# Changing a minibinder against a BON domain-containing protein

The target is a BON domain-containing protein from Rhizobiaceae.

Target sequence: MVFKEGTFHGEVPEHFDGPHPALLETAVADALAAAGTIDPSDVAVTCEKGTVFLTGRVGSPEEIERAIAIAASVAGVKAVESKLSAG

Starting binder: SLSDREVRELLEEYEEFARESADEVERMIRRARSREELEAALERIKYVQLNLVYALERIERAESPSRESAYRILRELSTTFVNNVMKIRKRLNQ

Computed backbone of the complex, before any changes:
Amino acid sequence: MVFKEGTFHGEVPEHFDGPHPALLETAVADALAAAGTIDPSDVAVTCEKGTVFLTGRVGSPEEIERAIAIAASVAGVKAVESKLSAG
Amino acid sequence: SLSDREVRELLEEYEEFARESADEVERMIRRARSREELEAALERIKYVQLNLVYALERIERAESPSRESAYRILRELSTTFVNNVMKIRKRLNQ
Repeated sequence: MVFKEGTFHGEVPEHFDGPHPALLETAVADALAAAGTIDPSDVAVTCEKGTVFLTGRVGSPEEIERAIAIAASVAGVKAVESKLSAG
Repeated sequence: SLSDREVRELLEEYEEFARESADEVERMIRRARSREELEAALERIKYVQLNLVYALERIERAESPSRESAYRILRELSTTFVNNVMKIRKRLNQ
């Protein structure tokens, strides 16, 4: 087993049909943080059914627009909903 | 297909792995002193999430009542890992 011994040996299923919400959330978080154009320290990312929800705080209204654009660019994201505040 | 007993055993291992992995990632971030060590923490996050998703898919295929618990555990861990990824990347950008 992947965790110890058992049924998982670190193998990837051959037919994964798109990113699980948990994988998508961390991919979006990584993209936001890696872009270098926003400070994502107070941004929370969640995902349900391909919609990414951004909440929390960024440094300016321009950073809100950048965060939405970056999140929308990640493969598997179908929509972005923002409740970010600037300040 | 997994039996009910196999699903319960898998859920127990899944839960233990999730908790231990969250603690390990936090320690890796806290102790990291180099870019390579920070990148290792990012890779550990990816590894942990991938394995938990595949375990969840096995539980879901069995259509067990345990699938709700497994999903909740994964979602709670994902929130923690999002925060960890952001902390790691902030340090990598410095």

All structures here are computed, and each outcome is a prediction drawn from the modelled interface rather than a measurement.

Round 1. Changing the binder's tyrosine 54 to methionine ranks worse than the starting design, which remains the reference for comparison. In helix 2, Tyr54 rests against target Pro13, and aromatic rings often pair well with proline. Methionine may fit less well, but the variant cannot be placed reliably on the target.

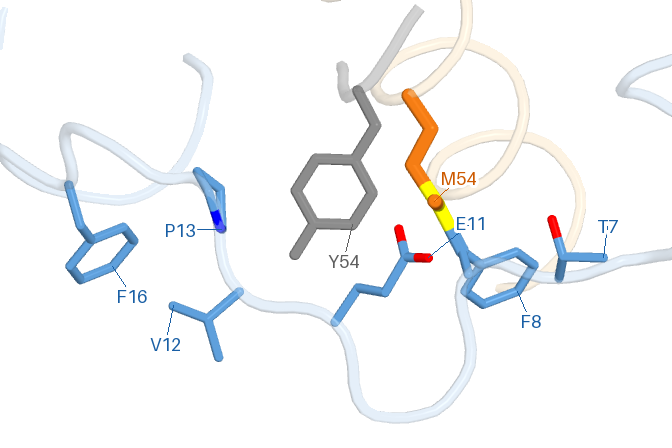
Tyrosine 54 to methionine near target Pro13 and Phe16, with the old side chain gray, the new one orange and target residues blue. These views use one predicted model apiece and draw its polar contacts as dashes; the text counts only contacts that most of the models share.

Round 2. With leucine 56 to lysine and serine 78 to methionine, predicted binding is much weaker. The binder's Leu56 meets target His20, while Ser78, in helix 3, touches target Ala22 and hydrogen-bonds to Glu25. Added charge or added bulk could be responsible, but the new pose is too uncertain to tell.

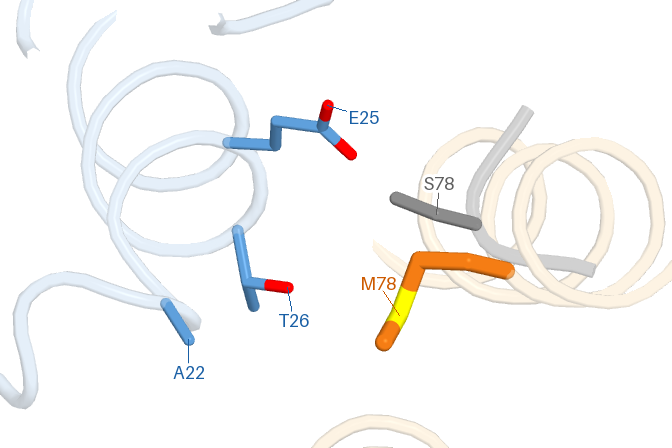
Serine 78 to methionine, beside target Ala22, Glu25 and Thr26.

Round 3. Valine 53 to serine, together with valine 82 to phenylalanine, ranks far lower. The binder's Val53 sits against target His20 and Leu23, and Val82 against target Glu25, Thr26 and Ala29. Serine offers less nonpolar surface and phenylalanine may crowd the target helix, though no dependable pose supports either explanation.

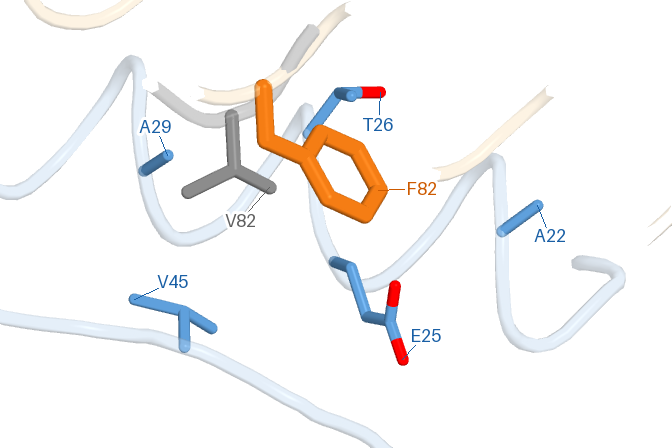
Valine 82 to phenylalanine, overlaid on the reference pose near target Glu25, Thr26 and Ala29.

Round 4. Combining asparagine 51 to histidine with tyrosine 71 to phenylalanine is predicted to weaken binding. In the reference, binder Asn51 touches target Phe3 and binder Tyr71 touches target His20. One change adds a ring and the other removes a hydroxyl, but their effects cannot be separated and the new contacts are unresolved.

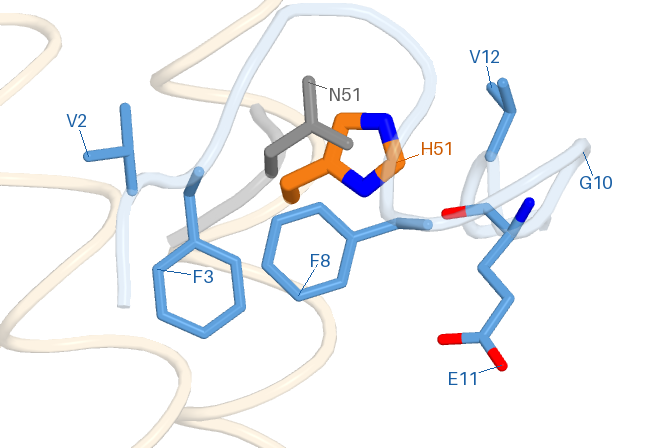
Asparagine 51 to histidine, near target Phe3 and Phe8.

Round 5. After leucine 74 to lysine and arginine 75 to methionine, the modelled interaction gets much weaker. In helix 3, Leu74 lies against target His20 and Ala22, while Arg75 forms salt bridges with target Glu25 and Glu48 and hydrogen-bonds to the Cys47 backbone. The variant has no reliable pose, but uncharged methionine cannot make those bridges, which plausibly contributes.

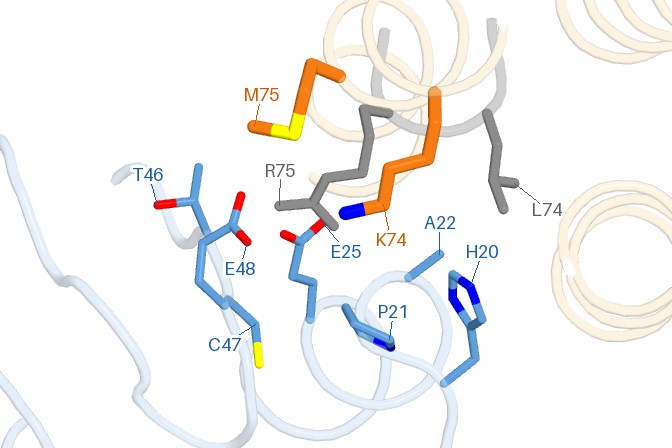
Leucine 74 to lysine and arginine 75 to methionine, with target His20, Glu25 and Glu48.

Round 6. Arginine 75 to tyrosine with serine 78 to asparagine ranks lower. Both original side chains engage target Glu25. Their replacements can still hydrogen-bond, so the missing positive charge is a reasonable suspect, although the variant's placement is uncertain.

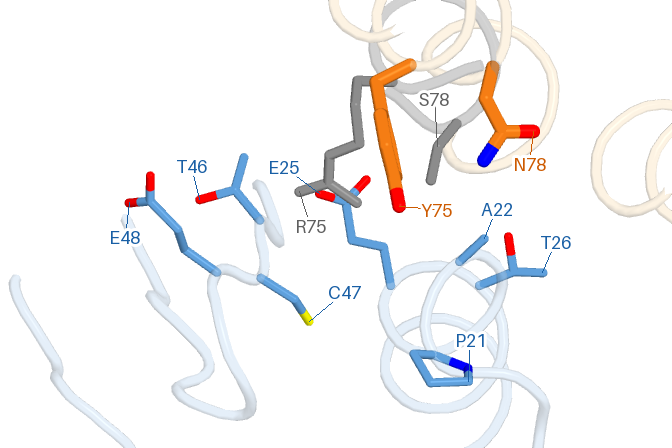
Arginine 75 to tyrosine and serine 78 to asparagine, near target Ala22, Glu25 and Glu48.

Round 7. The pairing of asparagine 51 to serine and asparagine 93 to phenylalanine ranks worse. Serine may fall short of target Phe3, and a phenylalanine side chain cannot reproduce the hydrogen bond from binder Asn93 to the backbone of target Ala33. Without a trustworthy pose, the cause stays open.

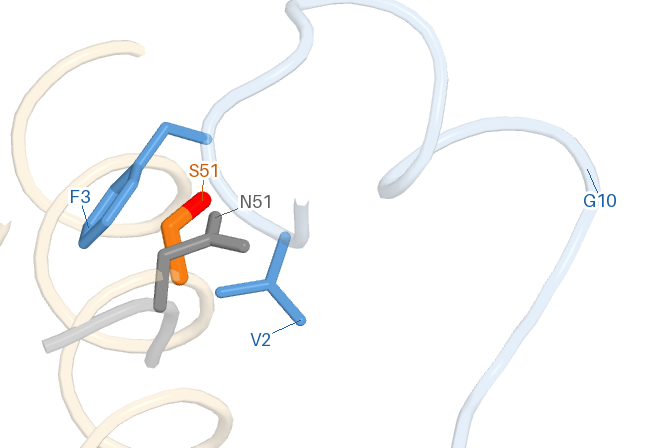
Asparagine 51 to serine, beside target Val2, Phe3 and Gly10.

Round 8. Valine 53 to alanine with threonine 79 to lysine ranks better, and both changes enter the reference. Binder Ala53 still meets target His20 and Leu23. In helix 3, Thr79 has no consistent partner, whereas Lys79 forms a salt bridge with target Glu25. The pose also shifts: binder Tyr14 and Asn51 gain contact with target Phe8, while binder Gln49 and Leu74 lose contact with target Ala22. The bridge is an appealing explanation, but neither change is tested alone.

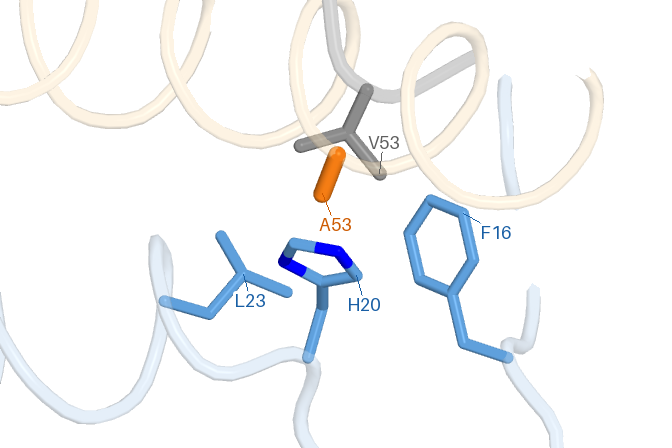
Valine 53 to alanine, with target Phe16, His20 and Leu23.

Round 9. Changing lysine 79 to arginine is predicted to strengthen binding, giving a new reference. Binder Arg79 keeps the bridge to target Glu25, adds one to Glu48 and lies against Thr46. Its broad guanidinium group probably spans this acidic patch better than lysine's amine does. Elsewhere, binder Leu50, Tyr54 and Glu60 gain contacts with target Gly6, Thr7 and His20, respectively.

- **What you have to do**: Give the lines above again exactly, from the one containing "Round 4. Combining" to the one containing "Arginine 75 to tyrosine and", both included, but leave out the pictures.

- **Task response**:
Round 4. Combining asparagine 51 to histidine with tyrosine 71 to phenylalanine is predicted to weaken binding. In the reference, binder Asn51 touches target Phe3 and binder Tyr71 touches target His20. One change adds a ring and the other removes a hydroxyl, but their effects cannot be separated and the new contacts are unresolved.

Asparagine 51 to histidine, near target Phe3 and Phe8.

Round 5. After leucine 74 to lysine and arginine 75 to methionine, the modelled interaction gets much weaker. In helix 3, Leu74 lies against target His20 and Ala22, while Arg75 forms salt bridges with target Glu25 and Glu48 and hydrogen-bonds to the Cys47 backbone. The variant has no reliable pose, but uncharged methionine cannot make those bridges, which plausibly contributes.

Leucine 74 to lysine and arginine 75 to methionine, with target His20, Glu25 and Glu48.

Round 6. Arginine 75 to tyrosine with serine 78 to asparagine ranks lower. Both original side chains engage target Glu25. Their replacements can still hydrogen-bond, so the missing positive charge is a reasonable suspect, although the variant's placement is uncertain.

Arginine 75 to tyrosine and serine 78 to asparagine, near target Ala22, Glu25 and Glu48.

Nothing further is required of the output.